Clark graduated from HMS in 1953 and did his psychiatry residency at MGH. He was on the staff of McLean Hospital from 1959 to 1973.

In the 1970s, Clark was among the first to research the psychological effects of religious cults on its members. He became a recognized authority on the issue and testified before the Vermont and Illinois legislatures and before the U.S. Senate. In a 1978 JAMA guest editorial that is widely cited, Clark broke new ground in psychiatry's understanding of the phenomenon of cults and their effects on members, their families, and the larger community. In all, he counseled more than 500 former members of such groups.

In 1985 he received the Leo J. Ryan Award, named for the congressman murdered at Jonestown, Guyana. In 1991 the Psychiatric Times named him Psychiatrist of the Year. Clark was a founding member of Physicians for Social Responsibility and a founding scholar of the American Family Foundation.

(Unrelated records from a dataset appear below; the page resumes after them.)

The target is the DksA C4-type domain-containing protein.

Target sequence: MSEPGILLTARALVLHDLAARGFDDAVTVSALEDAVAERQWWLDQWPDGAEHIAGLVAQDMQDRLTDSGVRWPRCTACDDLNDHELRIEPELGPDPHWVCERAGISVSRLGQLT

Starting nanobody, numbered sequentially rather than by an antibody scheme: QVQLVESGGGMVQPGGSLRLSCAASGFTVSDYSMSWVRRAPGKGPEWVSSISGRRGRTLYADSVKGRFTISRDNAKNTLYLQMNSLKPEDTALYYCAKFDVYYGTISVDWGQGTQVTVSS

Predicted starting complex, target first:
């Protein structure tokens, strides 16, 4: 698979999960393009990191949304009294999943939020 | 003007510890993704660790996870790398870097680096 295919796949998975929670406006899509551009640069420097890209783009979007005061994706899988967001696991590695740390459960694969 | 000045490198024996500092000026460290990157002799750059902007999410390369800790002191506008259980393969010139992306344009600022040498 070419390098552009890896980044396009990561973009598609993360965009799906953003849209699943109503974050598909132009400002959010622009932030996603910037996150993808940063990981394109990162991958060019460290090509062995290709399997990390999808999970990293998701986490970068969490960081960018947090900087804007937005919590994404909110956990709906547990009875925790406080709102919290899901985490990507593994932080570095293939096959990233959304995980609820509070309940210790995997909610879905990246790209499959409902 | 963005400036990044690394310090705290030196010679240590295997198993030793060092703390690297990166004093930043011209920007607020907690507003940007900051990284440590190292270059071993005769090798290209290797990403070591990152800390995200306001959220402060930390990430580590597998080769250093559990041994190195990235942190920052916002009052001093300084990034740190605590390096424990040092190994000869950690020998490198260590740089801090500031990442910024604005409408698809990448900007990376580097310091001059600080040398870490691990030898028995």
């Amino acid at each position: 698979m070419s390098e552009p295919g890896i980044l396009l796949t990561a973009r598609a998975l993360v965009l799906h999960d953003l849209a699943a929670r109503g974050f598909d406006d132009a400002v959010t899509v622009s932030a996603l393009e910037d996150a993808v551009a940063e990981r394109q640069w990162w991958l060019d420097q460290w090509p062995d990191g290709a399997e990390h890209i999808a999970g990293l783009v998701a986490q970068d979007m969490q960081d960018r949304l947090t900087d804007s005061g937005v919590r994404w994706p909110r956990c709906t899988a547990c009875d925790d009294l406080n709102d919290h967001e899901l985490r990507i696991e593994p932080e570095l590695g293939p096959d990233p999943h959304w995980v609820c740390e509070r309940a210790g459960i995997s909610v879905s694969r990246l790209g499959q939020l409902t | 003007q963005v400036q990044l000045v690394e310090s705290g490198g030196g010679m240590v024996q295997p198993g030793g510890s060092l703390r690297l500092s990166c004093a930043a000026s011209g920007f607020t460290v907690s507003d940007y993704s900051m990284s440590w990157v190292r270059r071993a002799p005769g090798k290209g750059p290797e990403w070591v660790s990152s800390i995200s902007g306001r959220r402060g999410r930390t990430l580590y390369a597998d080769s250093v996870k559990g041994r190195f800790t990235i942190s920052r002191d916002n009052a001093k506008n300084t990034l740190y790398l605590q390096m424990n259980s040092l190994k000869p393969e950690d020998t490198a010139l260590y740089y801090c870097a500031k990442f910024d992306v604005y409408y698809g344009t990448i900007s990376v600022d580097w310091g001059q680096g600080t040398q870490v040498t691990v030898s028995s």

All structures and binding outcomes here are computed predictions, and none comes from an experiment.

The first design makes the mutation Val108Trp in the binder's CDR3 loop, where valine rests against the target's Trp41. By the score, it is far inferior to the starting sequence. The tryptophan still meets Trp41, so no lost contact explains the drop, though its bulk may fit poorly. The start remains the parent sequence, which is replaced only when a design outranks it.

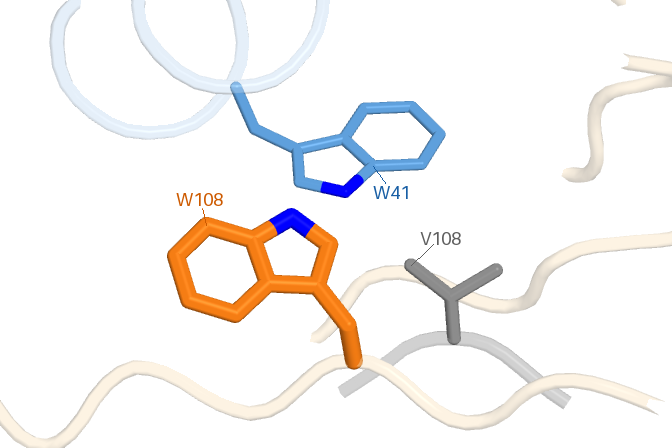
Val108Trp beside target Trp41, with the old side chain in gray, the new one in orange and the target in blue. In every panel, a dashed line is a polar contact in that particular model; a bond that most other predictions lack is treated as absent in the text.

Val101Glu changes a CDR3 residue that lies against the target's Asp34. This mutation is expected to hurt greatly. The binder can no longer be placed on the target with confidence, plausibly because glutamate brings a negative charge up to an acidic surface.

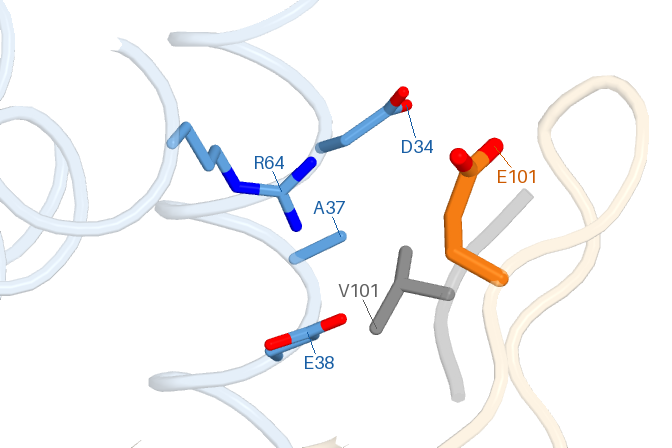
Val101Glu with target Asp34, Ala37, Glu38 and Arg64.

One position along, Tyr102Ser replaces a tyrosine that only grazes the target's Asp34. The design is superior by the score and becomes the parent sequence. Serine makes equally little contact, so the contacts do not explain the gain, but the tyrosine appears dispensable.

He is survived by his wife, Eleanor of St. Cloud, Minn.; two brothers, Robert of Minneapolis, Minn. and W. Bruce of Tucson, Ariz.; a son, Gordon of Springfield, Vt.; a daughter, Catherine of Waltham; and a grandson, James.

Laura Norling, assistant professor of pediatrics at Massachusetts General Hospital, died September 13 at the age of 47.

Norling received her MD from Ohio State University and was a research fellow at Washington University. A former assistant professor at the University of Virginia, she joined the Division of Pediatric Nephrology at MGH in 1994.

Norling was a member of the Society of Pediatric Research and was recognized as one of the best pediatric nephrologists in New England by the Woodward and White "Best Doctors in America" survey. She is survived by her husband, Mark Owen, and her son, Matt.